The tests confirmed high niobium-tantalum ratios, but to better understand the mechanism by which this signature was developed, Tang and Lee used high precision laser ablation and “inductively coupled plasma mass spectrometry” in Lee’s laboratory at Rice to reveal the mineral rutile was responsible.
Tang said, “Rutile is the mineral that hosts the niobium. It’s a naturally occurring form of titanium oxide, and it is what actually ‘sees’ the difference between niobium and tantalum and captures one more than the other.”

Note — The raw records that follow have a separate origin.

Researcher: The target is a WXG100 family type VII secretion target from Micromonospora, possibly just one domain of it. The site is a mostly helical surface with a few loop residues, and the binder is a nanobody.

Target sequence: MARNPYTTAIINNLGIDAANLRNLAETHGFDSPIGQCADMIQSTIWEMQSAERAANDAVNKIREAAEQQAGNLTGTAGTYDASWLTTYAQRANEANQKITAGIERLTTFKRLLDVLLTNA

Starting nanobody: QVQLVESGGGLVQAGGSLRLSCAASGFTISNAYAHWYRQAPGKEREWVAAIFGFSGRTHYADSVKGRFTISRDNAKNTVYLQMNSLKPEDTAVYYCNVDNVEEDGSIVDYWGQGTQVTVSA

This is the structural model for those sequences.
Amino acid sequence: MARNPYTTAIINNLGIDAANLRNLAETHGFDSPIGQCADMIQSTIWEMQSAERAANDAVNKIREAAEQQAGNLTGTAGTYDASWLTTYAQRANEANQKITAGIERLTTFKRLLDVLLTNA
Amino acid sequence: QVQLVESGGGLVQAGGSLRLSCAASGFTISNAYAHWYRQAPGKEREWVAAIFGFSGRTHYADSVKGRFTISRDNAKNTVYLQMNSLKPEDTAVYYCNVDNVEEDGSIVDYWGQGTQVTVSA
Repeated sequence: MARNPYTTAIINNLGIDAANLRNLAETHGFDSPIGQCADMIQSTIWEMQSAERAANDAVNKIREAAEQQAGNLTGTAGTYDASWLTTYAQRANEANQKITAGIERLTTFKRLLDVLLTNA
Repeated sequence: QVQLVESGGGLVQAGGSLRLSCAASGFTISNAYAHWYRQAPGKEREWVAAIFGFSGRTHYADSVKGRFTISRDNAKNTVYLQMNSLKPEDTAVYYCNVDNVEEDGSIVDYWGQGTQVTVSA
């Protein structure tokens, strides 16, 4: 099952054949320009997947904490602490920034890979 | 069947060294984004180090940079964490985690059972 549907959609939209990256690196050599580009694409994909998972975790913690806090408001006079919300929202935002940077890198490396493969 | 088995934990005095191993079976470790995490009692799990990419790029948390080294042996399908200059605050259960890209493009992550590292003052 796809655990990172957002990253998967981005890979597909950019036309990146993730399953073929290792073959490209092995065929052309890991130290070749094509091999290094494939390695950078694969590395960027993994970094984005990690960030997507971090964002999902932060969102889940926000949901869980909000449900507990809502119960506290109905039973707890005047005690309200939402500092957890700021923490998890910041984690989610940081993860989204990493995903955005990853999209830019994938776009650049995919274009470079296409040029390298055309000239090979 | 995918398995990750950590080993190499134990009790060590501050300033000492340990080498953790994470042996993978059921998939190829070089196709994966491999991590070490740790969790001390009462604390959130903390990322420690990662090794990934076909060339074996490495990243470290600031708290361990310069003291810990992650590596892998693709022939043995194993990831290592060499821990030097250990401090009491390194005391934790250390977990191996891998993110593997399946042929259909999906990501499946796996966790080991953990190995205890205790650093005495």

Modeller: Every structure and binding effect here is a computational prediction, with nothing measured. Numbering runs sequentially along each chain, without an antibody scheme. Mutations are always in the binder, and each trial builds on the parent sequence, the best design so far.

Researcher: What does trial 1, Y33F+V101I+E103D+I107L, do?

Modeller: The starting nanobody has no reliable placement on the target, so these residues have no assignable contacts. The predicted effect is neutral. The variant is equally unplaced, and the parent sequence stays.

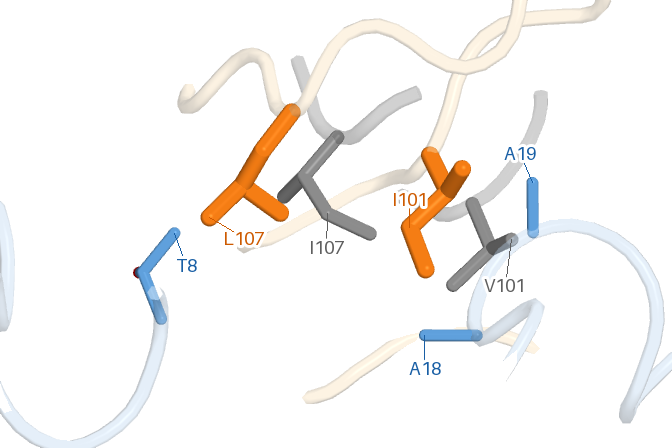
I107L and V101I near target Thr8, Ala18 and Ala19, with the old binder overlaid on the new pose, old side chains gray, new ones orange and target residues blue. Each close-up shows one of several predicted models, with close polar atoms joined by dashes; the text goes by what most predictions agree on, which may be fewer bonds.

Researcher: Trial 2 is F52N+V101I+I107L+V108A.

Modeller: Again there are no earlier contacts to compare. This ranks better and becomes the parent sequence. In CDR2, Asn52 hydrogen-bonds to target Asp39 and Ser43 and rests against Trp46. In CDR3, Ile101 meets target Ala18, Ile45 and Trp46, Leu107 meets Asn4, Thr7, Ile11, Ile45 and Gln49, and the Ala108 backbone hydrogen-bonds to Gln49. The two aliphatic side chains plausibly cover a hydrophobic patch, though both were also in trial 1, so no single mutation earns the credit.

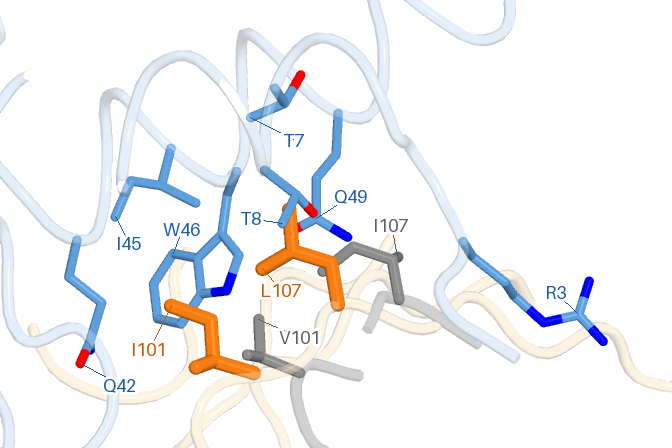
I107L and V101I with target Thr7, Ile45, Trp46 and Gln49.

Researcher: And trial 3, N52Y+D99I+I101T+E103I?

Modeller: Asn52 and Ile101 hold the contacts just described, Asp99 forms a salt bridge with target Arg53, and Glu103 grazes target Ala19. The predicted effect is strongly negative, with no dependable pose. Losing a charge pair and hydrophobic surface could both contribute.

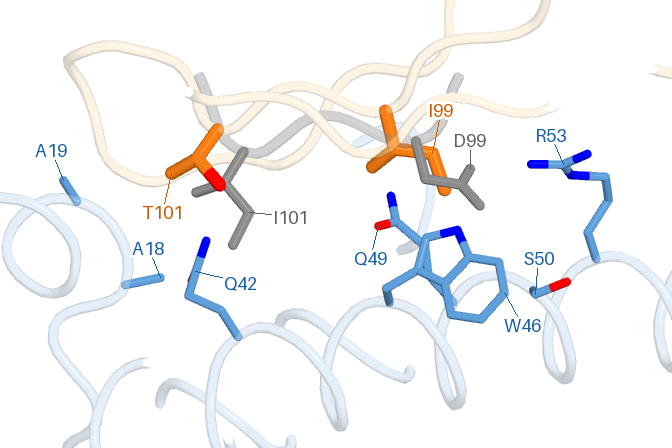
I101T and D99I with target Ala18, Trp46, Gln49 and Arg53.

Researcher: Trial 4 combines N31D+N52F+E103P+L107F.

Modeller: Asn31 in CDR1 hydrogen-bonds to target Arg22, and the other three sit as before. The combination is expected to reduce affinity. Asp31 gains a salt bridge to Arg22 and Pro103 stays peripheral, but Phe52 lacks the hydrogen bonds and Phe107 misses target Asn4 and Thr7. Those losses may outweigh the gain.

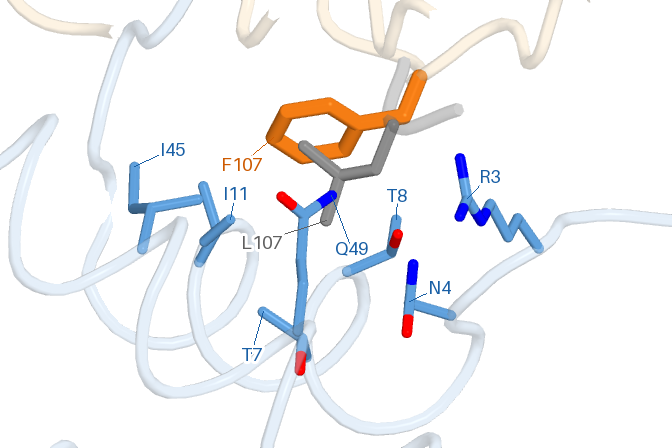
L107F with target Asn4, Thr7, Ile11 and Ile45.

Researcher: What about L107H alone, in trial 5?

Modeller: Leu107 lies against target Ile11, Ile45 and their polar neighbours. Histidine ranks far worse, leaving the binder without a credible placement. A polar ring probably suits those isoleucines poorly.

“But that happens only under specific conditions. For example, at temperatures above 1,000 degrees Celsius, rutile traps normal ratios of tantalum and niobium. It only begins to prefer niobium when temperatures drop below 1,000 degrees Celsius. Tang said the only known place with that set of conditions is deep beneath continental arcs, like the Andes today or the High Sierras about 80 million years ago.”
“The reason you need high pressure is that titanium oxide is relatively rare. You need very high pressure to force it to crystallize and fall out of the magma.”
Lee said, “In an earlier arclogite study published in Science Advances last May, Tang and Lee discovered a subtle chemical signature that can explain why the continental crust is iron-depleted.”
“Continental arcs are like a magic system that links everything together, from climate and oxygen concentrations in the atmosphere to ore deposits. They’re a sink for carbon dioxide after they die. They can drive greenhouse or icehouse, and they are the building blocks of continents.”
The paper published this month Nature Communications.